[Work item]
Search the entries below for the word "hold" and copy each line that has it.

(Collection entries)

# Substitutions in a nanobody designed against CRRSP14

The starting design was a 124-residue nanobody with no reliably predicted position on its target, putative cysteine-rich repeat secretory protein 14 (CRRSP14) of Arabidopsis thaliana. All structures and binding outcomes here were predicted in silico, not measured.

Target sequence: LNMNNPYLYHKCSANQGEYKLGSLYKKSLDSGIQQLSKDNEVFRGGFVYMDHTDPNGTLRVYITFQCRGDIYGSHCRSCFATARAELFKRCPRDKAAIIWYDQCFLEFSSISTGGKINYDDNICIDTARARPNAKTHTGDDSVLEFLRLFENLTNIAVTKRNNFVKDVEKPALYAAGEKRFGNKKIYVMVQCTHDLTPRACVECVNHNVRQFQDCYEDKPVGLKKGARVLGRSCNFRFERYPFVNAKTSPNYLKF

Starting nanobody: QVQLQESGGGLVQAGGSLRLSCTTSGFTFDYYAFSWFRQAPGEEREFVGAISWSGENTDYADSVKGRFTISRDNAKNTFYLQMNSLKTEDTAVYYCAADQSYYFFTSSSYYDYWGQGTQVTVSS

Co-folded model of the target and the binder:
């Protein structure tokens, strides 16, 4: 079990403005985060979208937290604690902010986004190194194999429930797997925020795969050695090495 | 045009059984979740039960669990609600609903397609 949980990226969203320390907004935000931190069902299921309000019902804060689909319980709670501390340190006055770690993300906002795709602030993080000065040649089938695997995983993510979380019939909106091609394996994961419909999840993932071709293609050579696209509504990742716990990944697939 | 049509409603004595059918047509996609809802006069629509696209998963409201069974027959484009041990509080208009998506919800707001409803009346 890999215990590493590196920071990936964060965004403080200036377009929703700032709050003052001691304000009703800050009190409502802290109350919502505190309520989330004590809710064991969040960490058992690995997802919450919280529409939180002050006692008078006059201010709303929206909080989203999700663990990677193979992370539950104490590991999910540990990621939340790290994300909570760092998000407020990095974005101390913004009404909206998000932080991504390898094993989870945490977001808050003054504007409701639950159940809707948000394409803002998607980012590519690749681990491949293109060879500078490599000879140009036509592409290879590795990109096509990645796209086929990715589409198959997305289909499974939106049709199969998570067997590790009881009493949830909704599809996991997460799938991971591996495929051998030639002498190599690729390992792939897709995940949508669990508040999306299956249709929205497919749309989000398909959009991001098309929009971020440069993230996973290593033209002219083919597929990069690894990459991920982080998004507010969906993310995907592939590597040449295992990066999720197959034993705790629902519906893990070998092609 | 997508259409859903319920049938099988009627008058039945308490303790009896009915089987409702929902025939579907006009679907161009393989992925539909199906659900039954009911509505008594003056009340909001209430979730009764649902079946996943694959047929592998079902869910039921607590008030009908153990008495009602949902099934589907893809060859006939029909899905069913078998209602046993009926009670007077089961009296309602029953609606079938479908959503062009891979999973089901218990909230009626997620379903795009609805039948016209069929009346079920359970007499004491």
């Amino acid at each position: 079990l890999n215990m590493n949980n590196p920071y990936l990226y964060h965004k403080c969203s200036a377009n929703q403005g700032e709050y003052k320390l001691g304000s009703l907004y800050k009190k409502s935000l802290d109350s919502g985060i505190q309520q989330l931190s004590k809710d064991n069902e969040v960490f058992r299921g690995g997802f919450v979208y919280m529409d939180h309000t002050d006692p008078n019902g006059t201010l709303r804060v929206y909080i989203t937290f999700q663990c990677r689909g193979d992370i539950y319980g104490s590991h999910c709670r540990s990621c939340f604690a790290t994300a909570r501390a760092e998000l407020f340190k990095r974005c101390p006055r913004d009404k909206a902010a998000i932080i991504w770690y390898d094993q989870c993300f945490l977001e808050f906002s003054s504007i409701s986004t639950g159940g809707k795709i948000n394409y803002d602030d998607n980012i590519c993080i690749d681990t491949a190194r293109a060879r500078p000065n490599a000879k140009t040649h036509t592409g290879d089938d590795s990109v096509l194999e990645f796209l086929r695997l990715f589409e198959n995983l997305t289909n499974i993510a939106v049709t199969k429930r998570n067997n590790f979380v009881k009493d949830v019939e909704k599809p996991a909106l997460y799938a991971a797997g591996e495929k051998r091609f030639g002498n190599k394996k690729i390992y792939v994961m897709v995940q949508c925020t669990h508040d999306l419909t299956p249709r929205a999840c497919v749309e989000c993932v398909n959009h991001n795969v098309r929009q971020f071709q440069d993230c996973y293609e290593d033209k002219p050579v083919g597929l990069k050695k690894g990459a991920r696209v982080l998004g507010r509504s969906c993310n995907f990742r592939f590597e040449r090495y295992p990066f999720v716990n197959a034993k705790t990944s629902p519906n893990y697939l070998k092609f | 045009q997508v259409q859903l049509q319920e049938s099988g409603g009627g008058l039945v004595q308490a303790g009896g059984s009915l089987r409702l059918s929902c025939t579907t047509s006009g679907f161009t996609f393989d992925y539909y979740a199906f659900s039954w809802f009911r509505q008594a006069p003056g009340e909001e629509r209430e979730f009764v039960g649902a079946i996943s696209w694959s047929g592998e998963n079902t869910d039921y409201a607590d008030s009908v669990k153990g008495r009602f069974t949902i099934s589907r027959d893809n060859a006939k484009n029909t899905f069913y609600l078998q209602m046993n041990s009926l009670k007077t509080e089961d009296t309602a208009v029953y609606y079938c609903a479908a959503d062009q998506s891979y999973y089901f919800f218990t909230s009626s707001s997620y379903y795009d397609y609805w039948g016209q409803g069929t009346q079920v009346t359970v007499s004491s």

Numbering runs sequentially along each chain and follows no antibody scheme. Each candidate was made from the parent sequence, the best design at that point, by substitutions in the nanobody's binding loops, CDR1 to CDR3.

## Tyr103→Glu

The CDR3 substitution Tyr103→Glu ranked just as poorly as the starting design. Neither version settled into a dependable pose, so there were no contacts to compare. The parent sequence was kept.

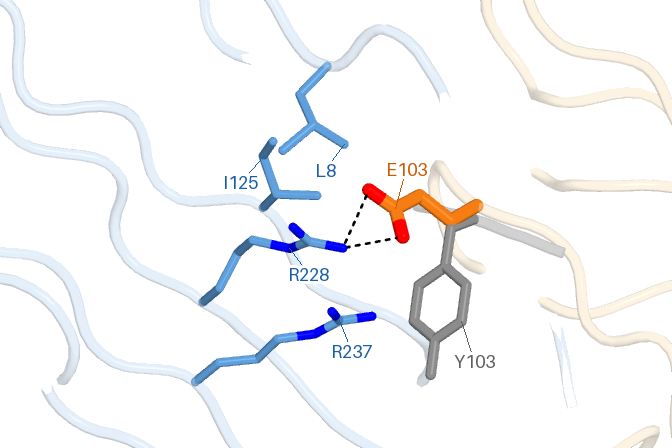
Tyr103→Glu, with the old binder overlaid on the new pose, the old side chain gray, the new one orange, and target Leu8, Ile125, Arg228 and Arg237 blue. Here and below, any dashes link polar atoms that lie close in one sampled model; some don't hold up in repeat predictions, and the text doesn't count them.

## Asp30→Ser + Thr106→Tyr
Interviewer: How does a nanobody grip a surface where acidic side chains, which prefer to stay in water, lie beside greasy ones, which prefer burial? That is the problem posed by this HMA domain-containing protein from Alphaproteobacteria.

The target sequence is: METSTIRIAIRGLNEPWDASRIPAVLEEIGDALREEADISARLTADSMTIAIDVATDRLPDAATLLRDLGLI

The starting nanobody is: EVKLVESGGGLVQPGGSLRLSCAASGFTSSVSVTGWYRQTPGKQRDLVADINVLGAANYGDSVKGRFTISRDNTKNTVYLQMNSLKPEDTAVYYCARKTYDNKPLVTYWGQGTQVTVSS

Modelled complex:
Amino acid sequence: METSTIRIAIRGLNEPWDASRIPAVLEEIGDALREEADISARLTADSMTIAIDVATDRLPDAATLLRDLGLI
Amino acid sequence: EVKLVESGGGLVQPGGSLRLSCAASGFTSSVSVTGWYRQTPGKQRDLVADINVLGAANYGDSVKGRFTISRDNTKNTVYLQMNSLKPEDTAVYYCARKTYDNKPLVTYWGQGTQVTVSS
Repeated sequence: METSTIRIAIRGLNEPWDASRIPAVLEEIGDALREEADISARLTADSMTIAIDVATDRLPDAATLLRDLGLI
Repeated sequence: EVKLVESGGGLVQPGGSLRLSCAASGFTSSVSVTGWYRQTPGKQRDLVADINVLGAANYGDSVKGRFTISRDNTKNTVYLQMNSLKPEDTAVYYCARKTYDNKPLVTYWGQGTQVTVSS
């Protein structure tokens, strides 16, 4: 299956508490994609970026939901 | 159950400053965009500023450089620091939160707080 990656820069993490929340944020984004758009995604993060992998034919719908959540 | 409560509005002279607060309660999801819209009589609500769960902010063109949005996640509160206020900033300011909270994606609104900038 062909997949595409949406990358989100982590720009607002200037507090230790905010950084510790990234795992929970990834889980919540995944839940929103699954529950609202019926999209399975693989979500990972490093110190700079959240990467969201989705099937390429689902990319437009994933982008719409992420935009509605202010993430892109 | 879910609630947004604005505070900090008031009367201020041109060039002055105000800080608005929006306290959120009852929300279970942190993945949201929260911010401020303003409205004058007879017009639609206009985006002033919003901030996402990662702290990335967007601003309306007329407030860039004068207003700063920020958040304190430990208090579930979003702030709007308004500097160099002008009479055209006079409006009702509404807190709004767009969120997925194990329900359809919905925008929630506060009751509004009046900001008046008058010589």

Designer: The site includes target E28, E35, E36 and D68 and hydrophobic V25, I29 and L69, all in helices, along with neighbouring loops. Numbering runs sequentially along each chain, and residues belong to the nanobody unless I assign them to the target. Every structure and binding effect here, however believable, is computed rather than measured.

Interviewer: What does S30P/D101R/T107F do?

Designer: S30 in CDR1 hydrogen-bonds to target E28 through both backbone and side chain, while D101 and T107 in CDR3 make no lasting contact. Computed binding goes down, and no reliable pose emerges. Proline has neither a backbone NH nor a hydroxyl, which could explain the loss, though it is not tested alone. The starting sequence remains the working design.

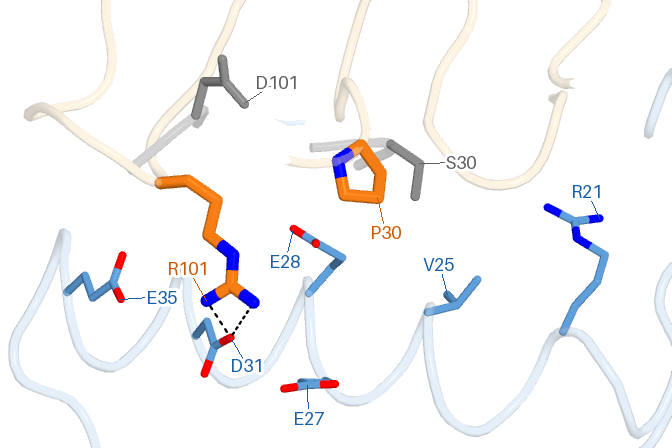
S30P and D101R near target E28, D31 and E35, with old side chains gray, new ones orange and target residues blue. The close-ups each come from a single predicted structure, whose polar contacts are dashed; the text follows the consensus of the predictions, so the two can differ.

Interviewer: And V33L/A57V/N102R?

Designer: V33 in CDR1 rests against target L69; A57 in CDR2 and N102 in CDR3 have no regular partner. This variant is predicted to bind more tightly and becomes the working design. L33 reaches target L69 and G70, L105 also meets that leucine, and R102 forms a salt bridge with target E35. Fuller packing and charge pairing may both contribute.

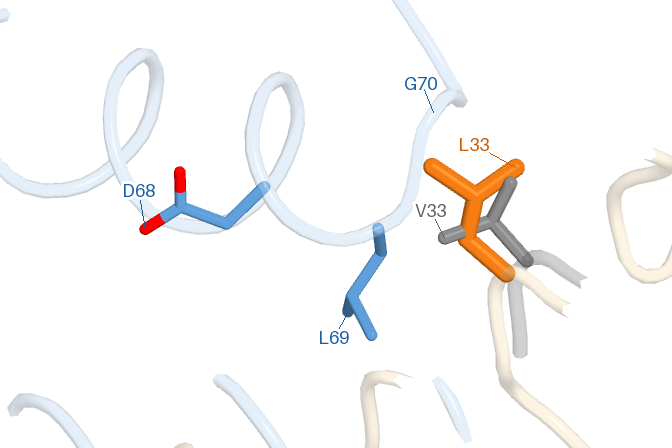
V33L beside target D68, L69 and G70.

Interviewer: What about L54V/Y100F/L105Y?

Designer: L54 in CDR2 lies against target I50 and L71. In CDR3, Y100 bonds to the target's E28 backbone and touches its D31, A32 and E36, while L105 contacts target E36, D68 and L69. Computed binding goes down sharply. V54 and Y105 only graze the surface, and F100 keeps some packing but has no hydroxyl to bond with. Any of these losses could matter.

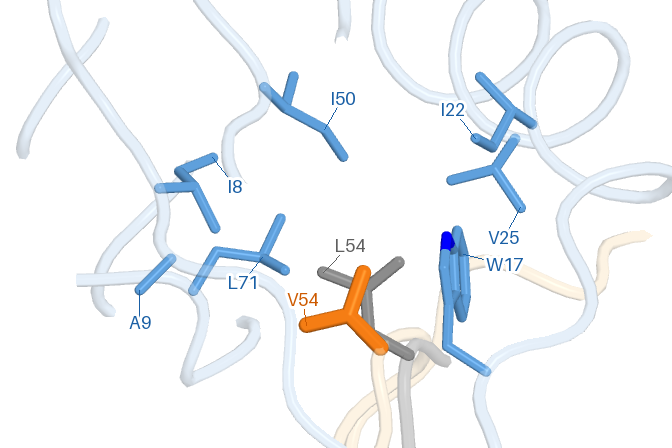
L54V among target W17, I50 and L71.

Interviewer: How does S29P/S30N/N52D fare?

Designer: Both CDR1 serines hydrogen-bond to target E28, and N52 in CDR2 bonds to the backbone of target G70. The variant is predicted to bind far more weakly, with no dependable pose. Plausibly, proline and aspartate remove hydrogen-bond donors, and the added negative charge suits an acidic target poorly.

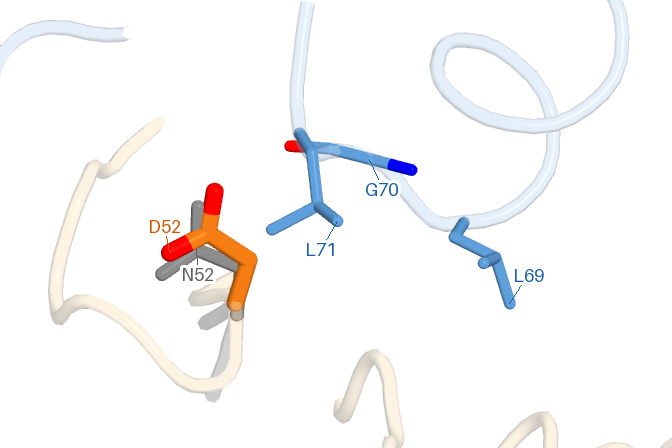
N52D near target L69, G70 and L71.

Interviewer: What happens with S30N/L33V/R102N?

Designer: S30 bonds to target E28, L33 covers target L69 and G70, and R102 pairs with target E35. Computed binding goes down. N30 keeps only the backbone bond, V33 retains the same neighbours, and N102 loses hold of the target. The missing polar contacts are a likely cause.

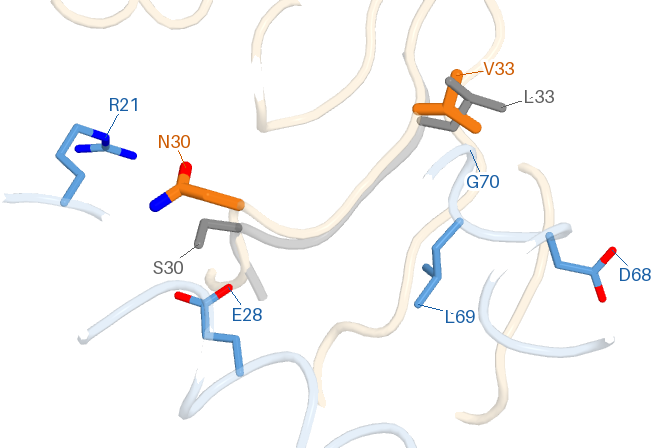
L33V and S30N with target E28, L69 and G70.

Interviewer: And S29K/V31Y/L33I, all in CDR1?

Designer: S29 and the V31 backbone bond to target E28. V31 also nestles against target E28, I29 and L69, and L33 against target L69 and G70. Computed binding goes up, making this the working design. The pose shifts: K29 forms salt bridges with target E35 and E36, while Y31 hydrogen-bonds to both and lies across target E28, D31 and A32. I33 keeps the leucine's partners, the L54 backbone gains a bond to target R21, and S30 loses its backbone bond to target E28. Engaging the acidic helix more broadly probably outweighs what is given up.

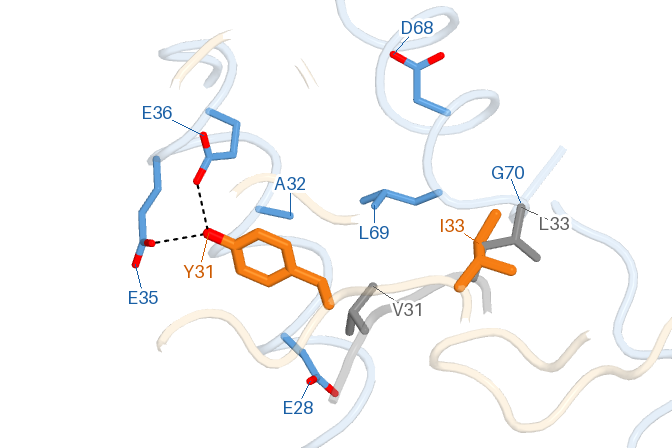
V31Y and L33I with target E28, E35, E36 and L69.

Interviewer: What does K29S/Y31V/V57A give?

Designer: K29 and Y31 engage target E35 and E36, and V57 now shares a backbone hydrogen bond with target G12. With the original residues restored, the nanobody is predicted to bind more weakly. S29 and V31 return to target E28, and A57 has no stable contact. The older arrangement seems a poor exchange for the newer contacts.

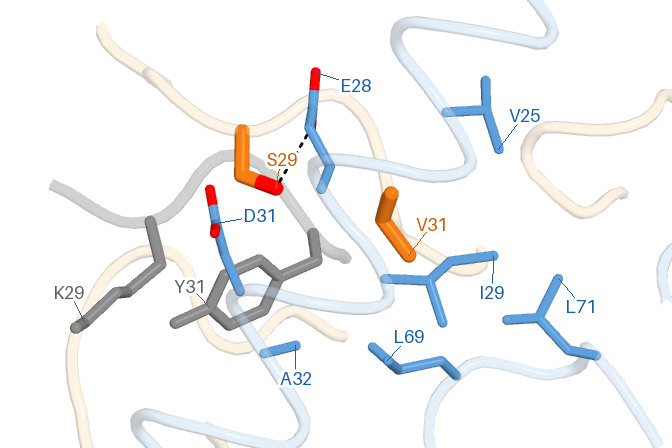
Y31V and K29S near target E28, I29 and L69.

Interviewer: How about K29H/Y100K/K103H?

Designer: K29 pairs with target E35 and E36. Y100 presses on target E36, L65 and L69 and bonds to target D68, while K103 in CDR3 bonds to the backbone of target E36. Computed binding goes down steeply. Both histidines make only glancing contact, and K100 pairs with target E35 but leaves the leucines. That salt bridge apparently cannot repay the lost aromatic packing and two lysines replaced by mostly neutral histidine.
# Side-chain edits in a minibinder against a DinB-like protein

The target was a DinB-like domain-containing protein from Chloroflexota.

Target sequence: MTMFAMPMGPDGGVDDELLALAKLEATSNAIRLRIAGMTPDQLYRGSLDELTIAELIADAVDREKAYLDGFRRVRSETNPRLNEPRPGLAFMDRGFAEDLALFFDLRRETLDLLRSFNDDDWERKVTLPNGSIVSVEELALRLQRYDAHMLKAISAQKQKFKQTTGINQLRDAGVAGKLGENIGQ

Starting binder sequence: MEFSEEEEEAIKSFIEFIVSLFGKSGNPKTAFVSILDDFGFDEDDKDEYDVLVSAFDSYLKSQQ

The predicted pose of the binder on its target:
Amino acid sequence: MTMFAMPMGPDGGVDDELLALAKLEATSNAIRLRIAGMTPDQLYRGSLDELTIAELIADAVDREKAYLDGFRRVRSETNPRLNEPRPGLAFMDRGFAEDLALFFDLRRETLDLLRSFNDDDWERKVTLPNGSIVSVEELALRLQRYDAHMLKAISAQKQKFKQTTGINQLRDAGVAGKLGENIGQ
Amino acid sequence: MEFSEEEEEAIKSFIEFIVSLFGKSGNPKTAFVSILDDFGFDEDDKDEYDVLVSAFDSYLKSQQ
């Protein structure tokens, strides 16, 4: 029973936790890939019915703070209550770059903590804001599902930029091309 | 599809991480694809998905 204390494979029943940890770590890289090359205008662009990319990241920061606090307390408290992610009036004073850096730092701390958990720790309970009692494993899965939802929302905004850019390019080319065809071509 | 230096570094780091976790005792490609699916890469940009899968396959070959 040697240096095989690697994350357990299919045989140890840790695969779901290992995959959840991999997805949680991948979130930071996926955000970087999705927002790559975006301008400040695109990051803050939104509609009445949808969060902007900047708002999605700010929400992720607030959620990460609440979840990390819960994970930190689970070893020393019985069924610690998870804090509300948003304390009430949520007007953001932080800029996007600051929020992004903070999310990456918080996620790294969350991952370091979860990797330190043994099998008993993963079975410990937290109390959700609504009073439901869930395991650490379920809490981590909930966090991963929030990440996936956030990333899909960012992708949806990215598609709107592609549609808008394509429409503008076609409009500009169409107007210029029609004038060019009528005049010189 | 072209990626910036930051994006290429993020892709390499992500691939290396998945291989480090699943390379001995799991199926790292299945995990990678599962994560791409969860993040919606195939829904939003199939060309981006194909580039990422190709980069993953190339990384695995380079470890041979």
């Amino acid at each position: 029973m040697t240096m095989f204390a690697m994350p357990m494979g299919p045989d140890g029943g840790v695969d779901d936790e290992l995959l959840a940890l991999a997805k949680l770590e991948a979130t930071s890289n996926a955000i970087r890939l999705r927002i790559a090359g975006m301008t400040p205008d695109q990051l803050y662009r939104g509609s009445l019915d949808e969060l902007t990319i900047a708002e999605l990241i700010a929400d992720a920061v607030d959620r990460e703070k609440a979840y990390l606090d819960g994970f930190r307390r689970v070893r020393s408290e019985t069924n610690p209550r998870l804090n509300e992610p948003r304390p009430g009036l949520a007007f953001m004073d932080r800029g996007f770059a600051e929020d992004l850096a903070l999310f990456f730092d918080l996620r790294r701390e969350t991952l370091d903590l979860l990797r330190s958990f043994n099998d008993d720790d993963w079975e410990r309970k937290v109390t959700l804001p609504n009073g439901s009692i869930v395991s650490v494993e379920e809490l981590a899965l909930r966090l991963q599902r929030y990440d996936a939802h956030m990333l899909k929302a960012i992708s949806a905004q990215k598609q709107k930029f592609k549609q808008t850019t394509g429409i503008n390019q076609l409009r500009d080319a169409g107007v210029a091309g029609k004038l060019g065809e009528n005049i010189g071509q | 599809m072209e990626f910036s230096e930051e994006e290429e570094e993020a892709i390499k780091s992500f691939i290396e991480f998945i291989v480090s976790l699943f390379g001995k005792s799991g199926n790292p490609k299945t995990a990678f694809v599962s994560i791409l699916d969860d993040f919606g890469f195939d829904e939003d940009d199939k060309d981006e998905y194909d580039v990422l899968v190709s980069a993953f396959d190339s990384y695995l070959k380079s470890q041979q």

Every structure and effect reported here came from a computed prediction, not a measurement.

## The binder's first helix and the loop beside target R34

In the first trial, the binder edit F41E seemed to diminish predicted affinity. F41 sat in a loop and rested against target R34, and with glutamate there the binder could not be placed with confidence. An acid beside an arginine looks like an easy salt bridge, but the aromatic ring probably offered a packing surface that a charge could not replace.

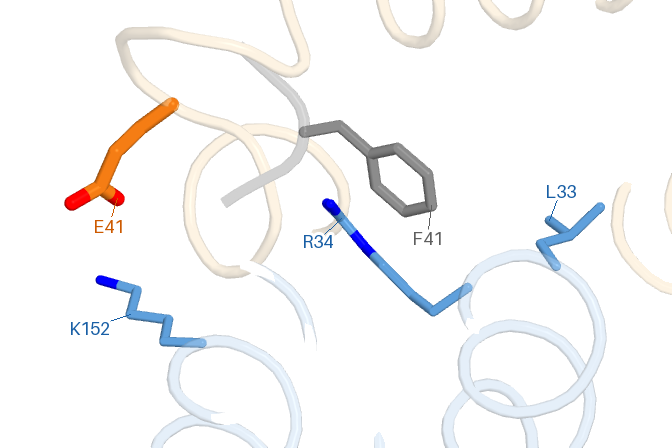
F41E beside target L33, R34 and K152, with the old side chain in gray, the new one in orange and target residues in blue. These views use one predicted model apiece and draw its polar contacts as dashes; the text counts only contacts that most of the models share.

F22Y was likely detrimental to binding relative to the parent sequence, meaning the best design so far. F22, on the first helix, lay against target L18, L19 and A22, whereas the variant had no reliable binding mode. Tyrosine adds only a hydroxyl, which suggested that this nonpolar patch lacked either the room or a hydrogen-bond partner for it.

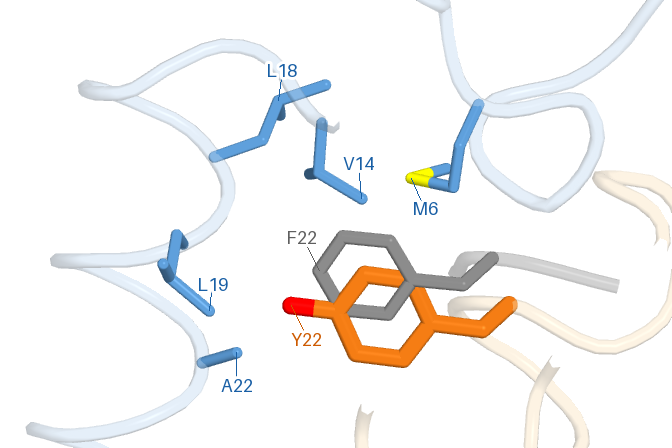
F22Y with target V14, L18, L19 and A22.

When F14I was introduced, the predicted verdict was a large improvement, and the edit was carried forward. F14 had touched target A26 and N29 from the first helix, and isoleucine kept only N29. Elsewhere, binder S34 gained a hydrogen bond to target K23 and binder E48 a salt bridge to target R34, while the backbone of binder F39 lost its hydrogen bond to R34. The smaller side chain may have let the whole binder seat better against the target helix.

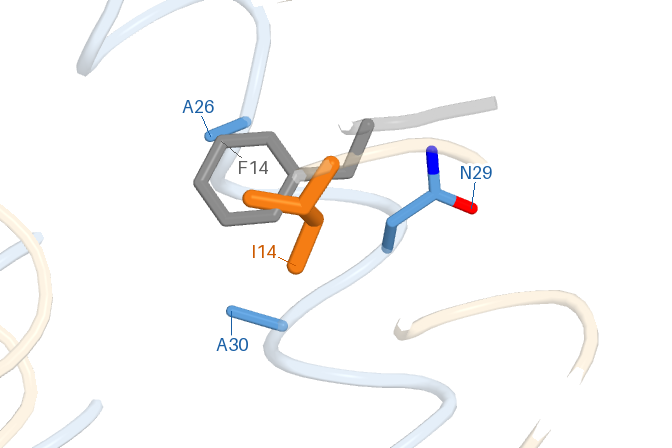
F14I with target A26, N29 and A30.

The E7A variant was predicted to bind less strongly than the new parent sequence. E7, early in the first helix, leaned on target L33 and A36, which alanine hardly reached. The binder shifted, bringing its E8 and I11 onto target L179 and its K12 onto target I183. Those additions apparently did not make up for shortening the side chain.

[Solution]
Tyr103→Glu, with the old binder overlaid on the new pose, the old side chain gray, the new one orange, and target Leu8, Ile125, Arg228 and Arg237 blue. Here and below, any dashes link polar atoms that lie close in one sampled model; some don't hold up in repeat predictions, and the text doesn't count them.
Designer: S30 bonds to target E28, L33 covers target L69 and G70, and R102 pairs with target E35. Computed binding goes down. N30 keeps only the backbone bond, V33 retains the same neighbours, and N102 loses hold of the target. The missing polar contacts are a likely cause.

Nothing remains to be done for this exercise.